The IAG (LSE: IAG) share price is one of the biggest mysteries on the FTSE 100. It’s ridiculously cheap, trading at a meagre four times earnings, a third of the average blue-chip valuation. It seems to flash ‘buy, buy, buy’, yet investors resist.
This has been going on for ages. Obviously, the British Airways owner took a hammering from the pandemic as fleets were grounded, forcing it to load up on debt to muddle through.
Yet as aircraft engine maker Rolls-Royce noted in its recent Q1 results, flying is back to pre-pandemic levels. In 2019, the IAG share peaked at more than 400p. Today, it’s idling at 168p. Something still isn’t right.
FTSE 100 bargain?
A few weeks ago, it looked like investors had woken up to the stock’s undervaluation, as the share price rallied with the rest of the FTSE 100. Now it’s falling with the index instead. I see that as a buying opportunity. But first, I want to know what’s wrong.
IAG, which also owns Aer Lingus, Iberia and Vueling, enjoyed 2023 thanks to “strong and sustained demand for travel, in particular in leisure”. Full-year operating profit before exceptional items more than doubled on 2022 to €3.5bn, finally overtaking 2019’s total of €3.25bn.

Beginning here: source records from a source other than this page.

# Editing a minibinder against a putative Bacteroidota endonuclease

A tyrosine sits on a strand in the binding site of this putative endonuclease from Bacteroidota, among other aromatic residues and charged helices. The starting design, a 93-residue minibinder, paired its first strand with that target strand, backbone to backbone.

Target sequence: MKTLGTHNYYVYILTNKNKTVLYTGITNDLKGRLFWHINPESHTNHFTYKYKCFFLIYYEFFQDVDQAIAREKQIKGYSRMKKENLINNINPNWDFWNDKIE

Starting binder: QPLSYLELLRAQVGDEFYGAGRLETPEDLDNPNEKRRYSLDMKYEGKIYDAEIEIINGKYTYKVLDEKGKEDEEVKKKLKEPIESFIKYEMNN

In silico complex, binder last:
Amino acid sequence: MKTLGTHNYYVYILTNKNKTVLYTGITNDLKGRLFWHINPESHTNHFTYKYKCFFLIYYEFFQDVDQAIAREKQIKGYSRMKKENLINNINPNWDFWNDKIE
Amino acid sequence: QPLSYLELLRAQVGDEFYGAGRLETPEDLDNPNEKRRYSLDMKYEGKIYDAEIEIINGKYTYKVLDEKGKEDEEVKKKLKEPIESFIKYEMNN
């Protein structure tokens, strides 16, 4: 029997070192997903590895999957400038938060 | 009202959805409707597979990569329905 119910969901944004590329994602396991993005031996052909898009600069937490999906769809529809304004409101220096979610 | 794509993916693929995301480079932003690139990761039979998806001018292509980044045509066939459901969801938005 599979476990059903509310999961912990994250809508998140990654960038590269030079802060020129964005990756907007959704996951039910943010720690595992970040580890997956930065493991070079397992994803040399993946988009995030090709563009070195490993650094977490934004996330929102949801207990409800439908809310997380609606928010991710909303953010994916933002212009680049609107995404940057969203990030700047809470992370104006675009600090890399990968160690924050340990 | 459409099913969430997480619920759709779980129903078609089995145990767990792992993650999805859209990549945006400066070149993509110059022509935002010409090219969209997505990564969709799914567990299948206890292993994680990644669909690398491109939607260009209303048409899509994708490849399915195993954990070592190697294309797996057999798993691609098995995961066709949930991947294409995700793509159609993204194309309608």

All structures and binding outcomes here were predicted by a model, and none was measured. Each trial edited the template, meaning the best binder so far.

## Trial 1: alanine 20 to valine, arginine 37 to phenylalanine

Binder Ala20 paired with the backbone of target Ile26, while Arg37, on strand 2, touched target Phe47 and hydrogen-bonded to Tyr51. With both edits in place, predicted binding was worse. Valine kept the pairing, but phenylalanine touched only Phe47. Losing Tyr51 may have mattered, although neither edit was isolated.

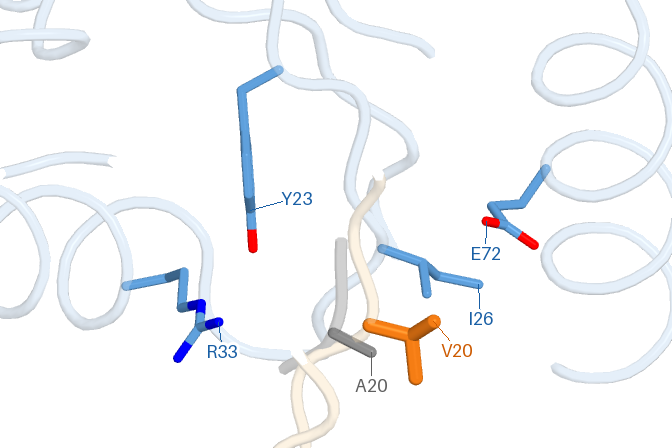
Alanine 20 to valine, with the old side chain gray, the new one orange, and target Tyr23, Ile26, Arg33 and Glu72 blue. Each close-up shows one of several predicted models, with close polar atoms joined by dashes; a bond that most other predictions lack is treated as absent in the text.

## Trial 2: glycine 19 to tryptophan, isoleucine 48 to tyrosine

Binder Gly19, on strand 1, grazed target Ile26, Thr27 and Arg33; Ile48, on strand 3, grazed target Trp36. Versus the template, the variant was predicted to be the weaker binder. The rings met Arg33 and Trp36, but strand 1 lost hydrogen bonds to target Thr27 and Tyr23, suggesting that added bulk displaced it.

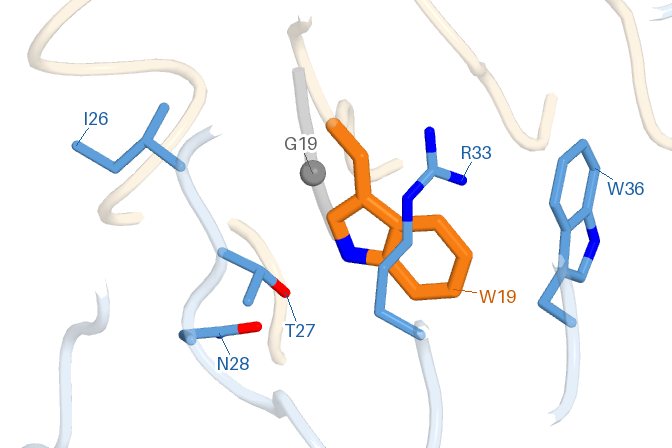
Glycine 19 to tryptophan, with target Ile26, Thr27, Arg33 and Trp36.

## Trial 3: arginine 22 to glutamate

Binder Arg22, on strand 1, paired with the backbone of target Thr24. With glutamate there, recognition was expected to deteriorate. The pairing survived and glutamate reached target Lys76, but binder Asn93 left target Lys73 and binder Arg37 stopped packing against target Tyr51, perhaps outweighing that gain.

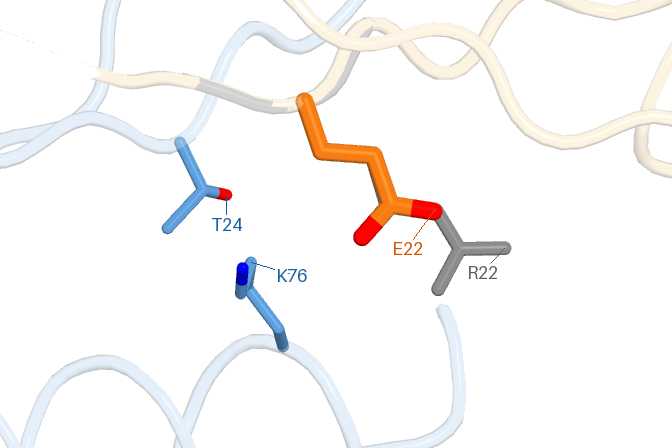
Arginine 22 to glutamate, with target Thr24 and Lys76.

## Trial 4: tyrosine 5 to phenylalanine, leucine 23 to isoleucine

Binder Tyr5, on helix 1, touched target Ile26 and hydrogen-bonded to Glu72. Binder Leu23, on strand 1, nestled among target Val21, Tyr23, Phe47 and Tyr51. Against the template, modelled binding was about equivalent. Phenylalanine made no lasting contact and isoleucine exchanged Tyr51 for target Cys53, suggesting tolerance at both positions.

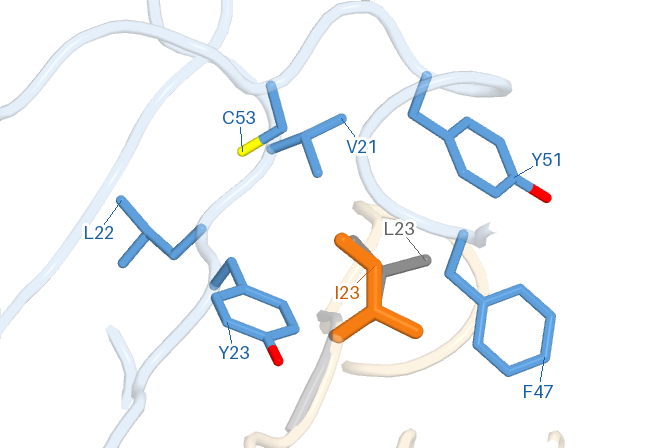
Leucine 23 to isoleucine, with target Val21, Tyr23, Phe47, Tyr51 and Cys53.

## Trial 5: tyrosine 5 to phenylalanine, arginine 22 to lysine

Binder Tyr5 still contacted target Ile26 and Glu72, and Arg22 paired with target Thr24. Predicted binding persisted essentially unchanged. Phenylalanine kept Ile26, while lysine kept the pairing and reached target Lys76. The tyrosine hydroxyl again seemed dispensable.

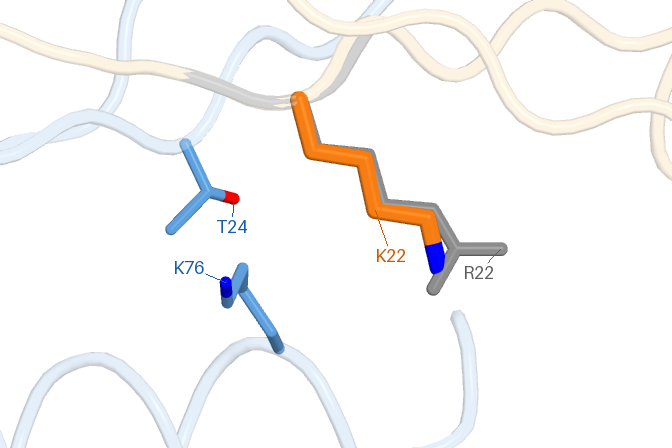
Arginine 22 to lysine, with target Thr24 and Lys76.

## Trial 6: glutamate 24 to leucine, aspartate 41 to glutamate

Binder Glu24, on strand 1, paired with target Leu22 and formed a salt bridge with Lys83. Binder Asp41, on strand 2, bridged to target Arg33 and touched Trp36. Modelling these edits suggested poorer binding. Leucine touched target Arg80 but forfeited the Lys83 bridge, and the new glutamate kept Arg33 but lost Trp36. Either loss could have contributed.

Operating margins more than doubled year-on-year from 5.4% to 11.9%, while free cash flow was “strong” at €1.3bn
I think the main reason it’s so cheap is that it still carries a heap of debt from the pandemic. That stood at €10.36bn in 2022. It dipped to €9.25bn in 2023, but that’s still higher than IAG’s market cap of £8.28bn.
Debt is on the right trajectory, though, with analysts forecasting it will shrink again to €8.28bn in 2024 and €7.95bn in 2025. But I suspect the share price will struggle to fly until it finally casts off that burden.
Top value stock
2024 has started well, boosted by a strong Easter, with operating profit soaring from €9m to €68m. Summer is coming. IAG is looking forward to it.
Wars in Ukraine and Gaza continue to hit revenues, and sadly, that doesn’t look like changing. British Airways still hasn’t rebuilt its Asia Pacific network since the pandemic. My longstanding worry is that running an airline is capital-intensive with high fixed costs. Management is at the mercy of events beyond its control, such as war, pandemic and the business cycle. As a result, the IAG share price may always be on the cheap side.
Yet I’m encouraged to see travel demand pick up, even though the cost-of-living crisis drags on. People still love their hols. Even better, the dividend has been restored after a three-year hiatus. Analysts forecast a 2.85% yield in 2024, rising to 3.82% in 2025. That’s pretty rapid growth.
IAG may always be one of the riskier blue-chips but today’s low valuation helps to offset this. I’ll add it to more portfolio when I have the cash. Hopefully, that’s before the next leg of the IAG share price rally.